(Exercise aim): Please restate each entry word for word and leave the pictures out.

☆ ☆ ☆

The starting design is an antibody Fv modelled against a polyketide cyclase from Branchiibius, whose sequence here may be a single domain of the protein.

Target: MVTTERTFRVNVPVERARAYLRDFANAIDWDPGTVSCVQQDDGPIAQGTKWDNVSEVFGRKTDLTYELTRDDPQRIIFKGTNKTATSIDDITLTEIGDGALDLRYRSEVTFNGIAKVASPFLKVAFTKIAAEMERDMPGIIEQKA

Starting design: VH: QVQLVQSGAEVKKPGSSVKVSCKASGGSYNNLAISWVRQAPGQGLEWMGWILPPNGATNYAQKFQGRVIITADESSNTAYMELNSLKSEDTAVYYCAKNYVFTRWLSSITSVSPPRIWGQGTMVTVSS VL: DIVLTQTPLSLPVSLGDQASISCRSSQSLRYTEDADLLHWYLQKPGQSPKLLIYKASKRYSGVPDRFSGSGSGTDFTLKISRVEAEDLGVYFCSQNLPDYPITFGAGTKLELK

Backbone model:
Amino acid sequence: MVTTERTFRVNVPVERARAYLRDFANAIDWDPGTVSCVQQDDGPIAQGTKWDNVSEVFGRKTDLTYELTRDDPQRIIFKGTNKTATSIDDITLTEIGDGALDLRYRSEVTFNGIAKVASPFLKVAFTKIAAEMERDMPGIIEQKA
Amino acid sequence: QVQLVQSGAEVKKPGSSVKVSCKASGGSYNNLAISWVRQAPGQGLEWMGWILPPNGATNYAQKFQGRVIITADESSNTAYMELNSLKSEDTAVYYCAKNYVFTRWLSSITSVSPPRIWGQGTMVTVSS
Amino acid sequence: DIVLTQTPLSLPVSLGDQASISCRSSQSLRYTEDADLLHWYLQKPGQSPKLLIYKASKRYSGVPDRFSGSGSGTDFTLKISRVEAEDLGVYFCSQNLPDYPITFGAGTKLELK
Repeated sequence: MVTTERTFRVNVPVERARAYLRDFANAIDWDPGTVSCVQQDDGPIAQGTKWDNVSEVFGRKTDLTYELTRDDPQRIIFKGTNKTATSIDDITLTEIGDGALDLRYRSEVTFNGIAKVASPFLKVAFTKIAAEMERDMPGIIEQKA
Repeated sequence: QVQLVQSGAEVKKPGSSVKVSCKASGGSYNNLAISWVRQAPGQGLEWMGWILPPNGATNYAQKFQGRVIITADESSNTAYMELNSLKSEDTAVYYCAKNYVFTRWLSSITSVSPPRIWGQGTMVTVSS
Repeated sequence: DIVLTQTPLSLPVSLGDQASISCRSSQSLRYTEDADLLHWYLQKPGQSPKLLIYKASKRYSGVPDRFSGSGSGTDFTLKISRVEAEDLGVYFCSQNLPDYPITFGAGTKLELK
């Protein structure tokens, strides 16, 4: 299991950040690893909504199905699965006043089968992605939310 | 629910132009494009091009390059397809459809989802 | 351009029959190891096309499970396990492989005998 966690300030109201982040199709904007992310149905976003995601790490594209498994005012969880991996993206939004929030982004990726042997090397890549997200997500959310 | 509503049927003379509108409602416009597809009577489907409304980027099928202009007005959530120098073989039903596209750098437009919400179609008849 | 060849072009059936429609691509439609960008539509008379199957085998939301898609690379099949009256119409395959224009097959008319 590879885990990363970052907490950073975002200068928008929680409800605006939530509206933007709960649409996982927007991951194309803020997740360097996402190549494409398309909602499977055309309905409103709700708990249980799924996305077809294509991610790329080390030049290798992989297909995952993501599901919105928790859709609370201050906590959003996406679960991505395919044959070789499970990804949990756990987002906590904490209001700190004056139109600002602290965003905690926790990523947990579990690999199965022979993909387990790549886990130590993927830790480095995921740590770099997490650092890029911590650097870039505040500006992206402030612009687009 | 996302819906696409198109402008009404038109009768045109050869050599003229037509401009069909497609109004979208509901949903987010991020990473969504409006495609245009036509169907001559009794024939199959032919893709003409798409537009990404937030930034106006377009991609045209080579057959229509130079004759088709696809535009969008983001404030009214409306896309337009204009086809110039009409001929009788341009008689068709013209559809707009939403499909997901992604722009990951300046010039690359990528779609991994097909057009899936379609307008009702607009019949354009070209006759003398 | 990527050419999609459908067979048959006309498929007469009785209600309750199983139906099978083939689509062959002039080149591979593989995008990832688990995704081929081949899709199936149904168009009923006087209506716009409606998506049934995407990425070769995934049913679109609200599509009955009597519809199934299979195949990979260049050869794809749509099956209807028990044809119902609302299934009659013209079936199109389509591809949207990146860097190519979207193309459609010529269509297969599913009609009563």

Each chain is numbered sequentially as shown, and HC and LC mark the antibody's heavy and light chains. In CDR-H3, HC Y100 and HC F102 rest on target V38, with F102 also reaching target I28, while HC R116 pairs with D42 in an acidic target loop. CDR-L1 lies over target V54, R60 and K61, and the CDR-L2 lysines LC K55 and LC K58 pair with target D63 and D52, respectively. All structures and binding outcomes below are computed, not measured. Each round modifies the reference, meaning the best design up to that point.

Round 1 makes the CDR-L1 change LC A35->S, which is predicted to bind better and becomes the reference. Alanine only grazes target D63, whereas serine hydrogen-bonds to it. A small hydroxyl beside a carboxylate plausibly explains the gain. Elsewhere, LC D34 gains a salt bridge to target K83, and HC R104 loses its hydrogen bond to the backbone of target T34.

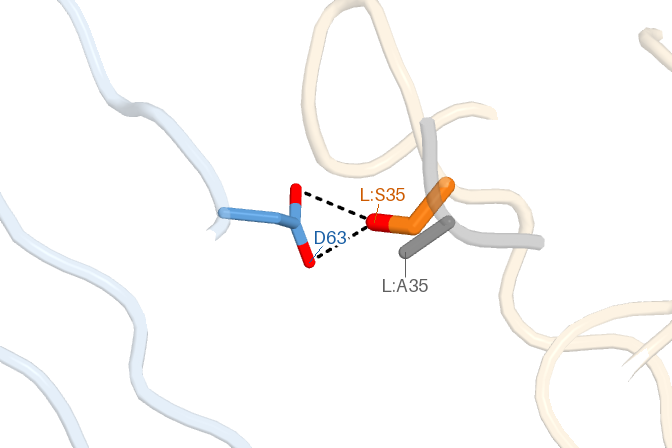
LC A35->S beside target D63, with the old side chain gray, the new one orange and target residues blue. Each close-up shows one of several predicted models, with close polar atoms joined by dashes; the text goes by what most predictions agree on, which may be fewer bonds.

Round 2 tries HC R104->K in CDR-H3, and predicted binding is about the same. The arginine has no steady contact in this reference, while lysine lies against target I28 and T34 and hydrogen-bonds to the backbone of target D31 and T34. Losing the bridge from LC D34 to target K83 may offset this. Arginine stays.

☆ ☆ ☆

(Answer to this task):
The starting design is an antibody Fv modelled against a polyketide cyclase from Branchiibius, whose sequence here may be a single domain of the protein.

Target: MVTTERTFRVNVPVERARAYLRDFANAIDWDPGTVSCVQQDDGPIAQGTKWDNVSEVFGRKTDLTYELTRDDPQRIIFKGTNKTATSIDDITLTEIGDGALDLRYRSEVTFNGIAKVASPFLKVAFTKIAAEMERDMPGIIEQKA

Starting design: VH: QVQLVQSGAEVKKPGSSVKVSCKASGGSYNNLAISWVRQAPGQGLEWMGWILPPNGATNYAQKFQGRVIITADESSNTAYMELNSLKSEDTAVYYCAKNYVFTRWLSSITSVSPPRIWGQGTMVTVSS VL: DIVLTQTPLSLPVSLGDQASISCRSSQSLRYTEDADLLHWYLQKPGQSPKLLIYKASKRYSGVPDRFSGSGSGTDFTLKISRVEAEDLGVYFCSQNLPDYPITFGAGTKLELK

Backbone model:
Amino acid sequence: MVTTERTFRVNVPVERARAYLRDFANAIDWDPGTVSCVQQDDGPIAQGTKWDNVSEVFGRKTDLTYELTRDDPQRIIFKGTNKTATSIDDITLTEIGDGALDLRYRSEVTFNGIAKVASPFLKVAFTKIAAEMERDMPGIIEQKA
Amino acid sequence: QVQLVQSGAEVKKPGSSVKVSCKASGGSYNNLAISWVRQAPGQGLEWMGWILPPNGATNYAQKFQGRVIITADESSNTAYMELNSLKSEDTAVYYCAKNYVFTRWLSSITSVSPPRIWGQGTMVTVSS
Amino acid sequence: DIVLTQTPLSLPVSLGDQASISCRSSQSLRYTEDADLLHWYLQKPGQSPKLLIYKASKRYSGVPDRFSGSGSGTDFTLKISRVEAEDLGVYFCSQNLPDYPITFGAGTKLELK
Repeated sequence: MVTTERTFRVNVPVERARAYLRDFANAIDWDPGTVSCVQQDDGPIAQGTKWDNVSEVFGRKTDLTYELTRDDPQRIIFKGTNKTATSIDDITLTEIGDGALDLRYRSEVTFNGIAKVASPFLKVAFTKIAAEMERDMPGIIEQKA
Repeated sequence: QVQLVQSGAEVKKPGSSVKVSCKASGGSYNNLAISWVRQAPGQGLEWMGWILPPNGATNYAQKFQGRVIITADESSNTAYMELNSLKSEDTAVYYCAKNYVFTRWLSSITSVSPPRIWGQGTMVTVSS
Repeated sequence: DIVLTQTPLSLPVSLGDQASISCRSSQSLRYTEDADLLHWYLQKPGQSPKLLIYKASKRYSGVPDRFSGSGSGTDFTLKISRVEAEDLGVYFCSQNLPDYPITFGAGTKLELK
């Protein structure tokens, strides 16, 4: 299991950040690893909504199905699965006043089968992605939310 | 629910132009494009091009390059397809459809989802 | 351009029959190891096309499970396990492989005998 966690300030109201982040199709904007992310149905976003995601790490594209498994005012969880991996993206939004929030982004990726042997090397890549997200997500959310 | 509503049927003379509108409602416009597809009577489907409304980027099928202009007005959530120098073989039903596209750098437009919400179609008849 | 060849072009059936429609691509439609960008539509008379199957085998939301898609690379099949009256119409395959224009097959008319 590879885990990363970052907490950073975002200068928008929680409800605006939530509206933007709960649409996982927007991951194309803020997740360097996402190549494409398309909602499977055309309905409103709700708990249980799924996305077809294509991610790329080390030049290798992989297909995952993501599901919105928790859709609370201050906590959003996406679960991505395919044959070789499970990804949990756990987002906590904490209001700190004056139109600002602290965003905690926790990523947990579990690999199965022979993909387990790549886990130590993927830790480095995921740590770099997490650092890029911590650097870039505040500006992206402030612009687009 | 996302819906696409198109402008009404038109009768045109050869050599003229037509401009069909497609109004979208509901949903987010991020990473969504409006495609245009036509169907001559009794024939199959032919893709003409798409537009990404937030930034106006377009991609045209080579057959229509130079004759088709696809535009969008983001404030009214409306896309337009204009086809110039009409001929009788341009008689068709013209559809707009939403499909997901992604722009990951300046010039690359990528779609991994097909057009899936379609307008009702607009019949354009070209006759003398 | 990527050419999609459908067979048959006309498929007469009785209600309750199983139906099978083939689509062959002039080149591979593989995008990832688990995704081929081949899709199936149904168009009923006087209506716009409606998506049934995407990425070769995934049913679109609200599509009955009597519809199934299979195949990979260049050869794809749509099956209807028990044809119902609302299934009659013209079936199109389509591809949207990146860097190519979207193309459609010529269509297969599913009609009563």

Each chain is numbered sequentially as shown, and HC and LC mark the antibody's heavy and light chains. In CDR-H3, HC Y100 and HC F102 rest on target V38, with F102 also reaching target I28, while HC R116 pairs with D42 in an acidic target loop. CDR-L1 lies over target V54, R60 and K61, and the CDR-L2 lysines LC K55 and LC K58 pair with target D63 and D52, respectively. All structures and binding outcomes below are computed, not measured. Each round modifies the reference, meaning the best design up to that point.

Round 1 makes the CDR-L1 change LC A35->S, which is predicted to bind better and becomes the reference. Alanine only grazes target D63, whereas serine hydrogen-bonds to it. A small hydroxyl beside a carboxylate plausibly explains the gain. Elsewhere, LC D34 gains a salt bridge to target K83, and HC R104 loses its hydrogen bond to the backbone of target T34.

LC A35->S beside target D63, with the old side chain gray, the new one orange and target residues blue. Each close-up shows one of several predicted models, with close polar atoms joined by dashes; the text goes by what most predictions agree on, which may be fewer bonds.

Round 2 tries HC R104->K in CDR-H3, and predicted binding is about the same. The arginine has no steady contact in this reference, while lysine lies against target I28 and T34 and hydrogen-bonds to the backbone of target D31 and T34. Losing the bridge from LC D34 to target K83 may offset this. Arginine stays.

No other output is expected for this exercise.